I had been studying the honey bee waggle dance to help out with a project that aims to understand how honey bees use the landscape at the time (you can read more about that on my wife's research page). For this, it is important to understand how exactly bees communicate to their nestmates where they have found food, and I was trying to improve the methods that are used to estimate where a bee had foraged based on videos of recorded dances. It occurred to me then that since bees are using a vibration signal for communicating in the dark of the hive, we should maybe better listen to the bees to understand where they forage instead of looking at them. The general idea was that if we used a microphone array, we could track bees' dances acoustically. Because I was a postdoc at the time, I did not have the resources to act on that idea.
Now I have had the good fortune to end up at Virginia Tech, where Ricardo Burdisso, an expert on acoustic source localization teaches and researches. Together with the help of undergraduate student Tianyu Zhao, Ricardo built a microphone array this summer, and it was finally time to deploy it. In mid-August undergrad research assistants Bethany McKenna and Keiran Zwirner helped Tianyu and me to install the Plexiglas panel with the microphone array in an observation hive.
The next day we set out to train bees to syrup feeders. Here, Bethany is seen monitoring the syrup feeder to mark any new recruits that arrive with small number tags.
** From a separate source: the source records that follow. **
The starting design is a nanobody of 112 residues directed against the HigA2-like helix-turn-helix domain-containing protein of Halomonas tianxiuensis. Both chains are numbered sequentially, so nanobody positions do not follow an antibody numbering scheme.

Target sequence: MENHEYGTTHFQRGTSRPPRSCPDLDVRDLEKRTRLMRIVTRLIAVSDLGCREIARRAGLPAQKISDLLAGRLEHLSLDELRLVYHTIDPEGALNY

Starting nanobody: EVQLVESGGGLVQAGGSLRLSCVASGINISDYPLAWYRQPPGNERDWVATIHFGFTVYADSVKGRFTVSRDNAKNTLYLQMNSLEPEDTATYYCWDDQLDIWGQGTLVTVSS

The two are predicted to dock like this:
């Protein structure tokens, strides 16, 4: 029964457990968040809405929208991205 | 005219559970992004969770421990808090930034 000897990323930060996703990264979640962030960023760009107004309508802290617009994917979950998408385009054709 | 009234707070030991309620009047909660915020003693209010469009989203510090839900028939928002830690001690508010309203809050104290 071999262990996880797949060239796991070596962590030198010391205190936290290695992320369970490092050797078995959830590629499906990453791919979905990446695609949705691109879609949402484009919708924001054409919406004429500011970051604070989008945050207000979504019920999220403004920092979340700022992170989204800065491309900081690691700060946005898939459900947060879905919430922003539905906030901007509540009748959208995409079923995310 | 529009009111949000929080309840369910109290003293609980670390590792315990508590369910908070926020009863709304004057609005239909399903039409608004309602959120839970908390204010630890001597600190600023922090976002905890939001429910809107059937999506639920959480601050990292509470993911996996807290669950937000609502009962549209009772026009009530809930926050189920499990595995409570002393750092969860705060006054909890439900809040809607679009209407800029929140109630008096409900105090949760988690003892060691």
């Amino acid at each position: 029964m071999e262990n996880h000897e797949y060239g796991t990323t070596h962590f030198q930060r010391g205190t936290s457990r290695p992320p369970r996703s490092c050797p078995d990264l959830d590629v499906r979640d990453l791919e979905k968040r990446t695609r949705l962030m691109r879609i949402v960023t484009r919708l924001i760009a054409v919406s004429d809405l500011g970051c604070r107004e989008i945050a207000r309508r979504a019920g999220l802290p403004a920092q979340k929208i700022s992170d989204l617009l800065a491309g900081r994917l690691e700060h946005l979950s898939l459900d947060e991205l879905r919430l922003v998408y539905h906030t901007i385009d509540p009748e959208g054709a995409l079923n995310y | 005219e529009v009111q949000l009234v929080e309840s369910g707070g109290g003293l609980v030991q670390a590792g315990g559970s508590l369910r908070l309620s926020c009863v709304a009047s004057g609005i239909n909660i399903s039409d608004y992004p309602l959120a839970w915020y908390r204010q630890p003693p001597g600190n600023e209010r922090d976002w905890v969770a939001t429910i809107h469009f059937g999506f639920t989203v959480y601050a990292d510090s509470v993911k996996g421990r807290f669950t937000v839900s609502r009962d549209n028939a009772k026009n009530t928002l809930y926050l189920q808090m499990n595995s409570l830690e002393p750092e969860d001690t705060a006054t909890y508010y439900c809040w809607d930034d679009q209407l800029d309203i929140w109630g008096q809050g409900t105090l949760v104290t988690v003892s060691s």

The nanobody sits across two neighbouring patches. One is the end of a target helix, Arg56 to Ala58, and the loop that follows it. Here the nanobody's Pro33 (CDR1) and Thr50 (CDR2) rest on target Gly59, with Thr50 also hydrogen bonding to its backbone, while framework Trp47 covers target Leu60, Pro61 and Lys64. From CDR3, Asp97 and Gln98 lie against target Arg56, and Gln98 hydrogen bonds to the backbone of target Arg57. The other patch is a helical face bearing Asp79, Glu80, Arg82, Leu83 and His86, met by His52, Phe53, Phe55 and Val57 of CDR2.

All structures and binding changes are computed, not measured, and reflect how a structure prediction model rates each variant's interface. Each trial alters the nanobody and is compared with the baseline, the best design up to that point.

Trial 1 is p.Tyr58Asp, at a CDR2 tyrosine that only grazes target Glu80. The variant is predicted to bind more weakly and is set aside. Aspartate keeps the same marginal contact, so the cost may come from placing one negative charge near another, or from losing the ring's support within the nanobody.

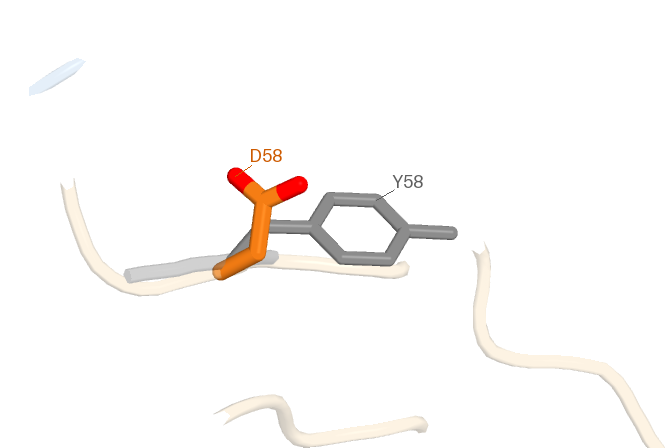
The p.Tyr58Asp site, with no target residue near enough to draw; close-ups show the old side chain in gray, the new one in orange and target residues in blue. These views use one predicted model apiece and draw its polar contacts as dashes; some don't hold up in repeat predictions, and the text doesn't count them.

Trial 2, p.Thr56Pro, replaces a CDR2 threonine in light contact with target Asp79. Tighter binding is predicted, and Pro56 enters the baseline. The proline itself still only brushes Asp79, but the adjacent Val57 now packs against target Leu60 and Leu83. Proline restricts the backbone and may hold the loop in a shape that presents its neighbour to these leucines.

After a couple of visits to the feeders, these marked recruits then advertised the food source to their nestmates when back in our observation hive. In the following video you can see such a marked dancer. In the bottom row of microphones, she is dancing right under the second microphone from the right:
Concurrently to recording the dances on videos, we measured the sound pressure using Ricardo's equipment:
Here is plot of the measurements from one of the microphones, with the portion of the recording that looks like a dance to us:
We are confident that we have some good recordings of dances (how exciting!). We will now further analyze the videos and acoustic data to improve on our experimental setup. The impeding cold is a perfect excuse to ditch the field work and go to the lab!